(Beginning of Provided data)

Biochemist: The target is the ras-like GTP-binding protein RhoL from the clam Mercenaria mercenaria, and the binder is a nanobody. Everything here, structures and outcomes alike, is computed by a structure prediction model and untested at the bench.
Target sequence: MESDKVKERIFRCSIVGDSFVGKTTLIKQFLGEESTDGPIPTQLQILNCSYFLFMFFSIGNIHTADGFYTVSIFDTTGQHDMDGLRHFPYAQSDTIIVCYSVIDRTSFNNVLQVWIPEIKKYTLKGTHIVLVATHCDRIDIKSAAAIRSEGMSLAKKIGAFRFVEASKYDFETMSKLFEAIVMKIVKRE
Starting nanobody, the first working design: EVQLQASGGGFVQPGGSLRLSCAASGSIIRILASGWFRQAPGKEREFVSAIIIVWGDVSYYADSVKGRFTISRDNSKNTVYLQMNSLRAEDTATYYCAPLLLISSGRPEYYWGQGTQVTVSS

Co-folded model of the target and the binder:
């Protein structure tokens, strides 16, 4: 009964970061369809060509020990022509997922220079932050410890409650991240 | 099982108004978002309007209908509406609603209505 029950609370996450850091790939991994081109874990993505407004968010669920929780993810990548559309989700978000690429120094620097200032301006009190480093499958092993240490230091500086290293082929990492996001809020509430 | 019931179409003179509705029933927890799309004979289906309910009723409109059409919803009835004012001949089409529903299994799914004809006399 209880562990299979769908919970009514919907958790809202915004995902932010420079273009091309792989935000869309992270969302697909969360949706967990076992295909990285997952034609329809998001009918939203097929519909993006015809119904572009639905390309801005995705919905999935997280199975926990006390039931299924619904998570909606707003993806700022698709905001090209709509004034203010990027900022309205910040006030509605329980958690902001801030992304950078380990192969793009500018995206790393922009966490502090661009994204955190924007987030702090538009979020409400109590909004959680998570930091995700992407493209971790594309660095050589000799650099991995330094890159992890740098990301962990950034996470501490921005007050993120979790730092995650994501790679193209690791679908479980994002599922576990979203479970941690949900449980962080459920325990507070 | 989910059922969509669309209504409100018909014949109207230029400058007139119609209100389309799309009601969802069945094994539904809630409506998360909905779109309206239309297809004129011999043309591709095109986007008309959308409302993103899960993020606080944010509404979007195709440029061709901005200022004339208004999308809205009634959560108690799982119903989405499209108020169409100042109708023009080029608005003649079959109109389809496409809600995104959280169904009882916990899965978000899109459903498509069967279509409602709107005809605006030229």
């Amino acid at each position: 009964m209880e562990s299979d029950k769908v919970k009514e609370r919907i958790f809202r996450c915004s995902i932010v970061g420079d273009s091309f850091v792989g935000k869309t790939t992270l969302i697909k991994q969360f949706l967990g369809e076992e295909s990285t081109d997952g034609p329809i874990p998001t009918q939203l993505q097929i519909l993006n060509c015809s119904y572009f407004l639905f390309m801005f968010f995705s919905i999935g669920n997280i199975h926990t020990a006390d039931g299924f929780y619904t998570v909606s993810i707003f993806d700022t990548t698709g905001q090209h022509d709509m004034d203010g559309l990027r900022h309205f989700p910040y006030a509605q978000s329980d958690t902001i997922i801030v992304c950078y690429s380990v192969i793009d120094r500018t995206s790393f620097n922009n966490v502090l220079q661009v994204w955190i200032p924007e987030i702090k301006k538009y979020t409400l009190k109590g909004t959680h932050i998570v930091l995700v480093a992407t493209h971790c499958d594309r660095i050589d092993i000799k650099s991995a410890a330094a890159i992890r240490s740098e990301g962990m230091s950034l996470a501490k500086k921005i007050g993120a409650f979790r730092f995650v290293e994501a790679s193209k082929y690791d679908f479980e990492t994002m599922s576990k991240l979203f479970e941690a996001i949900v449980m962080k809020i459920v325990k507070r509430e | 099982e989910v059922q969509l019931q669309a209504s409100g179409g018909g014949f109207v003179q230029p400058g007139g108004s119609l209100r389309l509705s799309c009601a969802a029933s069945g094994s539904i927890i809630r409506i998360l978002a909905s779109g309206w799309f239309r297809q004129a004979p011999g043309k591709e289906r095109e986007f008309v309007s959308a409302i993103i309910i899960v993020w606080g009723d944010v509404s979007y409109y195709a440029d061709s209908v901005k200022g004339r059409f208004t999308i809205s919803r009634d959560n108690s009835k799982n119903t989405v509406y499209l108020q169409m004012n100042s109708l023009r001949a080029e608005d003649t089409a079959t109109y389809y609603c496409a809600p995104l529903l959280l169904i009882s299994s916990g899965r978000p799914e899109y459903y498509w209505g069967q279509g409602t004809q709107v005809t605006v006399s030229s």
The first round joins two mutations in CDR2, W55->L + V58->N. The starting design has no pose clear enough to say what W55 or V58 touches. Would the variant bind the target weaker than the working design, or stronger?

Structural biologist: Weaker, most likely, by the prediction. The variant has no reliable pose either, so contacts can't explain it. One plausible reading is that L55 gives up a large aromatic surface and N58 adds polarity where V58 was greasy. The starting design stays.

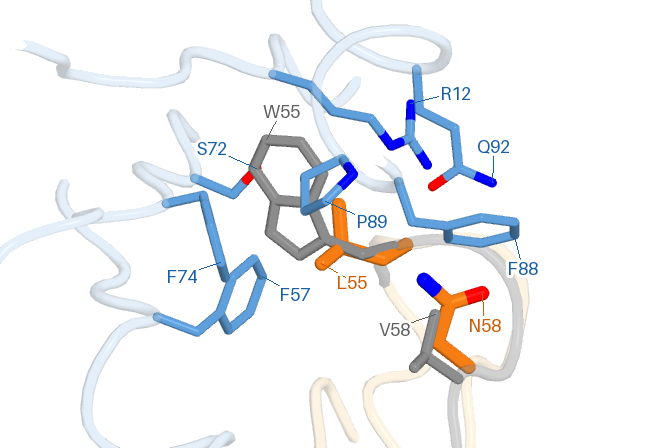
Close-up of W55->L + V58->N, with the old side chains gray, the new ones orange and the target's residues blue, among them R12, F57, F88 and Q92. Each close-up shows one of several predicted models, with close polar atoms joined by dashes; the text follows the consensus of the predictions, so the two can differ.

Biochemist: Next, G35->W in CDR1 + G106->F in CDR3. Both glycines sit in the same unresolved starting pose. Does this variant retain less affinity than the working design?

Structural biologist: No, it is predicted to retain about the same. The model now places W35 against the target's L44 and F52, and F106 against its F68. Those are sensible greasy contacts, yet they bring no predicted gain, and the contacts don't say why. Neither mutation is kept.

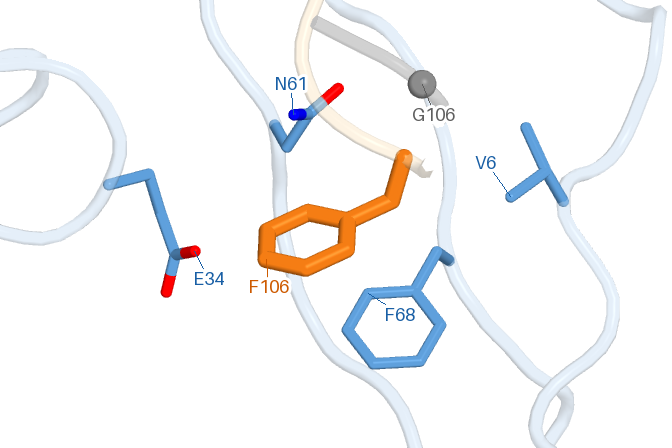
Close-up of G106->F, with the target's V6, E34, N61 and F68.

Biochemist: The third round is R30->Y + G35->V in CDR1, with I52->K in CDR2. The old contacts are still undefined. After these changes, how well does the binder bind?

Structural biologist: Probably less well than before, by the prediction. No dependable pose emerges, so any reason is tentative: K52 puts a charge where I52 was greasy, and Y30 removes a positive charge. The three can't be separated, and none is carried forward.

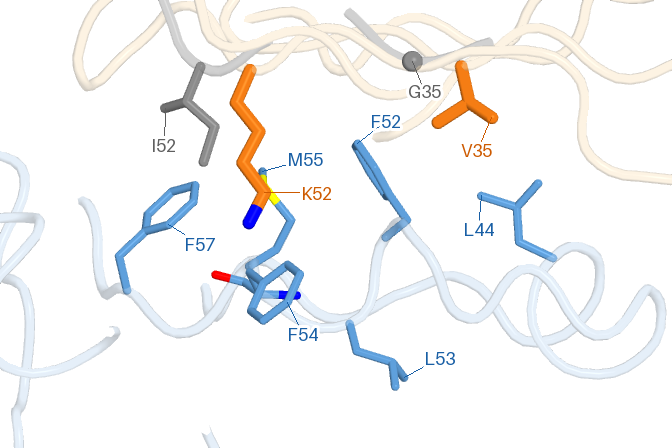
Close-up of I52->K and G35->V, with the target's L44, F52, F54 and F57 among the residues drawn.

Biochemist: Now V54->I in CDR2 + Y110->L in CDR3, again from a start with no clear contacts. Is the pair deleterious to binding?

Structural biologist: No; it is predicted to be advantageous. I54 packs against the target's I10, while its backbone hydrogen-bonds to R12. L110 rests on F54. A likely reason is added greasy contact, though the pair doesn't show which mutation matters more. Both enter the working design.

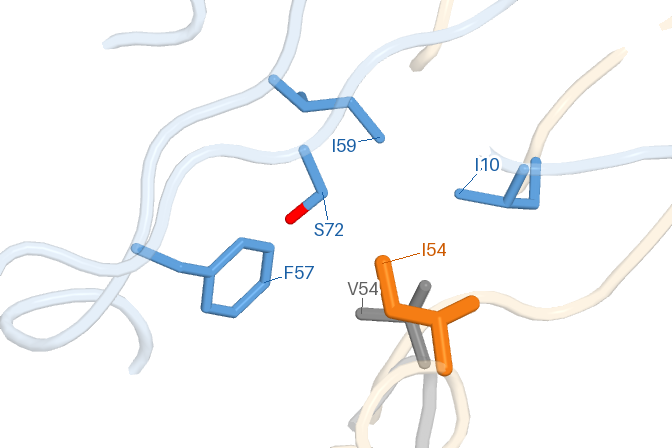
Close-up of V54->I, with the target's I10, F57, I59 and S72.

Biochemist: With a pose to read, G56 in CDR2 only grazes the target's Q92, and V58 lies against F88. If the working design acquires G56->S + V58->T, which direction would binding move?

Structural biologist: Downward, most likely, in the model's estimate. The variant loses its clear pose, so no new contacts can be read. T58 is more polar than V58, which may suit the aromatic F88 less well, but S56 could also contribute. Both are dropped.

(End of Provided data)

> _Your instructions_
Copy out each line of the entries that holds "most".

> _Answer section_
Structural biologist: Weaker, most likely, by the prediction. The variant has no reliable pose either, so contacts can't explain it. One plausible reading is that L55 gives up a large aromatic surface and N58 adds polarity where V58 was greasy. The starting design stays.
Structural biologist: Downward, most likely, in the model's estimate. The variant loses its clear pose, so no new contacts can be read. T58 is more polar than V58, which may suit the aromatic F88 less well, but S56 could also contribute. Both are dropped.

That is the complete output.